Exercise requirements -
Write out, word for word, every line in the data below from the one containing "R50Y+D52L among the" to the one containing "Y32K beside the", both of them included.

# # # # #

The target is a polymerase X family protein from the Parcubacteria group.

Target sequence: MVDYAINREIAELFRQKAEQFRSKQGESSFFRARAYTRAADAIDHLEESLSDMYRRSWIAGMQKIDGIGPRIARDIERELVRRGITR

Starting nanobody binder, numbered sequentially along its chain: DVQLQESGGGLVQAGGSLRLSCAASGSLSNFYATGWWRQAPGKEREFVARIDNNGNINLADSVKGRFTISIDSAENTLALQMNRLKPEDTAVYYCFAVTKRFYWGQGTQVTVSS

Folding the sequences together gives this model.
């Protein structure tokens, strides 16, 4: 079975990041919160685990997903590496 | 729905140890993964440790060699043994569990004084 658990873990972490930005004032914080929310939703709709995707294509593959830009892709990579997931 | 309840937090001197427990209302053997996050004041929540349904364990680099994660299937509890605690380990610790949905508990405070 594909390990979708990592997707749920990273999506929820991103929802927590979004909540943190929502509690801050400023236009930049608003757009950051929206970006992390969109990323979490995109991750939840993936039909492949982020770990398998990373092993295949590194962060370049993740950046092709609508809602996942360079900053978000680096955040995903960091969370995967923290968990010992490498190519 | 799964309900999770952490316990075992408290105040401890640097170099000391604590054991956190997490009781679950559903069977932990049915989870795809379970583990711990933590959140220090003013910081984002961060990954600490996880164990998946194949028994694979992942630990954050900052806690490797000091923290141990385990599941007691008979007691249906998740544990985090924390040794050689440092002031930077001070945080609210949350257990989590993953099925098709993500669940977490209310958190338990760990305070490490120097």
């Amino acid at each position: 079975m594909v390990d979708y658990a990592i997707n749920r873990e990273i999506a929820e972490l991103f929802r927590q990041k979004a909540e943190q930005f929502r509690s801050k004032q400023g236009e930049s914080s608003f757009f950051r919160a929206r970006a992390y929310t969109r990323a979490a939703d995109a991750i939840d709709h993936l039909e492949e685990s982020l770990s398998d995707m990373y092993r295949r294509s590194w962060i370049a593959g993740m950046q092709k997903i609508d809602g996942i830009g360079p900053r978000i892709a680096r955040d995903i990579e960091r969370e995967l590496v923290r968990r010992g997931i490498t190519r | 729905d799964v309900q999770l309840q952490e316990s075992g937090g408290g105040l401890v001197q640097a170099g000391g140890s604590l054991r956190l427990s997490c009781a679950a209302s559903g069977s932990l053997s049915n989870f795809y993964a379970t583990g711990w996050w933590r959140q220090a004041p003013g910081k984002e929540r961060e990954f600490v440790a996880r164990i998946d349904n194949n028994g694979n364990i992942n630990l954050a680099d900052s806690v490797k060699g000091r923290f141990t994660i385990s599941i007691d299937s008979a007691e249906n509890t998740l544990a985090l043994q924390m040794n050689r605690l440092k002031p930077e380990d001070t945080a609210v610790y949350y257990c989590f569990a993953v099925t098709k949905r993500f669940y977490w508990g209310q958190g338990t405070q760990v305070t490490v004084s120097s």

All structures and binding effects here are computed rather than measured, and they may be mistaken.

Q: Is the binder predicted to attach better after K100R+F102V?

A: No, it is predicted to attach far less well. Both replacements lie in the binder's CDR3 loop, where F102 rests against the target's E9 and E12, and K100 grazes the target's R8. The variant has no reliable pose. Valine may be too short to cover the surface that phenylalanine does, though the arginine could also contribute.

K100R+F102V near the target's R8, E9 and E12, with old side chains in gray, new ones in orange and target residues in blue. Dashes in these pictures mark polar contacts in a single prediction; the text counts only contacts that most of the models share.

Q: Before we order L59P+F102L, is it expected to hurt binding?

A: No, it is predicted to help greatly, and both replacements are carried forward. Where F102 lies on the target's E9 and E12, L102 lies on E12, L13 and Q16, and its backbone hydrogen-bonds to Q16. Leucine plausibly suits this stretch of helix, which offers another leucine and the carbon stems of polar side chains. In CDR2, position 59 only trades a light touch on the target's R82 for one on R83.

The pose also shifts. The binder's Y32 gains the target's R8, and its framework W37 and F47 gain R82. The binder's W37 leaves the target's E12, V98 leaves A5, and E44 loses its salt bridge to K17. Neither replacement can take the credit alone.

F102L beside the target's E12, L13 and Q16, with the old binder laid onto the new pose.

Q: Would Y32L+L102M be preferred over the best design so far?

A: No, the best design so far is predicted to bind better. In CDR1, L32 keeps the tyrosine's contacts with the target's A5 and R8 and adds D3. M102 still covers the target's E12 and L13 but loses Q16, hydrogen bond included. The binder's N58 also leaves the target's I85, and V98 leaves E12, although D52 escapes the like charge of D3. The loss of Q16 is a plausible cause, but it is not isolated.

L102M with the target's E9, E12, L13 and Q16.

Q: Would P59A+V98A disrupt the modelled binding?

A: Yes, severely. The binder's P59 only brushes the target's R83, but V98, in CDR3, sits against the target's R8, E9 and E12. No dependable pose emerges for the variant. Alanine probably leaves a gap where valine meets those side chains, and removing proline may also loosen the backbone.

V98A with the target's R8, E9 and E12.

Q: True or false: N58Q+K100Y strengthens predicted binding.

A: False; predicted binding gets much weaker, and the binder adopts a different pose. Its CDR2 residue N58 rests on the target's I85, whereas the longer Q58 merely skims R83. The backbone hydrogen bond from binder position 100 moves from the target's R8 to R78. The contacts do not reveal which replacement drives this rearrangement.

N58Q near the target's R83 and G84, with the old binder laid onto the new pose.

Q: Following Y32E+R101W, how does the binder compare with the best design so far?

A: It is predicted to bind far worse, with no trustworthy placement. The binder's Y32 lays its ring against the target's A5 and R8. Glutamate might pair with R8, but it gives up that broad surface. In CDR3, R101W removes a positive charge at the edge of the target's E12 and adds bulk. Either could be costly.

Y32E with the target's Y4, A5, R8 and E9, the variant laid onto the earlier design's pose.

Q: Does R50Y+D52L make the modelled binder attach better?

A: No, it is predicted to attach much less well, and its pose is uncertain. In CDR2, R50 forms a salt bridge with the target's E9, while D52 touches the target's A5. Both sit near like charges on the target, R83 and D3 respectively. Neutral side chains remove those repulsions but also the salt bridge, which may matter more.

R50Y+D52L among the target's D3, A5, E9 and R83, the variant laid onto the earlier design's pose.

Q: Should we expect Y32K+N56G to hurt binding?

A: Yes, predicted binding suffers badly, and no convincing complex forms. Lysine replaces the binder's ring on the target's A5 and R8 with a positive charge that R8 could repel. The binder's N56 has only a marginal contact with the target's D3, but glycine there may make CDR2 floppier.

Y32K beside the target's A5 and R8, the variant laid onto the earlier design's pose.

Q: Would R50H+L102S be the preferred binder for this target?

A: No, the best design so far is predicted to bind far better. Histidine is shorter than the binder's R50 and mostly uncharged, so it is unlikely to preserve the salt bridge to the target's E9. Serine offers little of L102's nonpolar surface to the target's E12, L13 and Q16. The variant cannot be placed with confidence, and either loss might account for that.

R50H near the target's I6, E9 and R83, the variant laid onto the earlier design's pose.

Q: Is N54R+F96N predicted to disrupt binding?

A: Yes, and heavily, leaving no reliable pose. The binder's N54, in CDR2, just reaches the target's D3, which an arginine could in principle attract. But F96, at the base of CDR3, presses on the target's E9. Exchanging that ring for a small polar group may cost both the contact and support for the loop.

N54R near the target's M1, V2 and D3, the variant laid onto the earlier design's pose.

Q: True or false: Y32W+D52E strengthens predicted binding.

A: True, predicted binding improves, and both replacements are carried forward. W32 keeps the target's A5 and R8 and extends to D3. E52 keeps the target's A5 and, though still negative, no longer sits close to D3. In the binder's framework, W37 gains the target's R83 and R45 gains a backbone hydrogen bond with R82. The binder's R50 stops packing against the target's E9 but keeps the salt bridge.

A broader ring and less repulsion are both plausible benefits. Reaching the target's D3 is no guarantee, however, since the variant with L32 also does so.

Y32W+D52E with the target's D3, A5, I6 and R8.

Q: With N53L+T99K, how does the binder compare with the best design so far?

# # # # #

Answer space -
R50Y+D52L among the target's D3, A5, E9 and R83, the variant laid onto the earlier design's pose.

Q: Should we expect Y32K+N56G to hurt binding?

A: Yes, predicted binding suffers badly, and no convincing complex forms. Lysine replaces the binder's ring on the target's A5 and R8 with a positive charge that R8 could repel. The binder's N56 has only a marginal contact with the target's D3, but glycine there may make CDR2 floppier.

Y32K beside the target's A5 and R8, the variant laid onto the earlier design's pose.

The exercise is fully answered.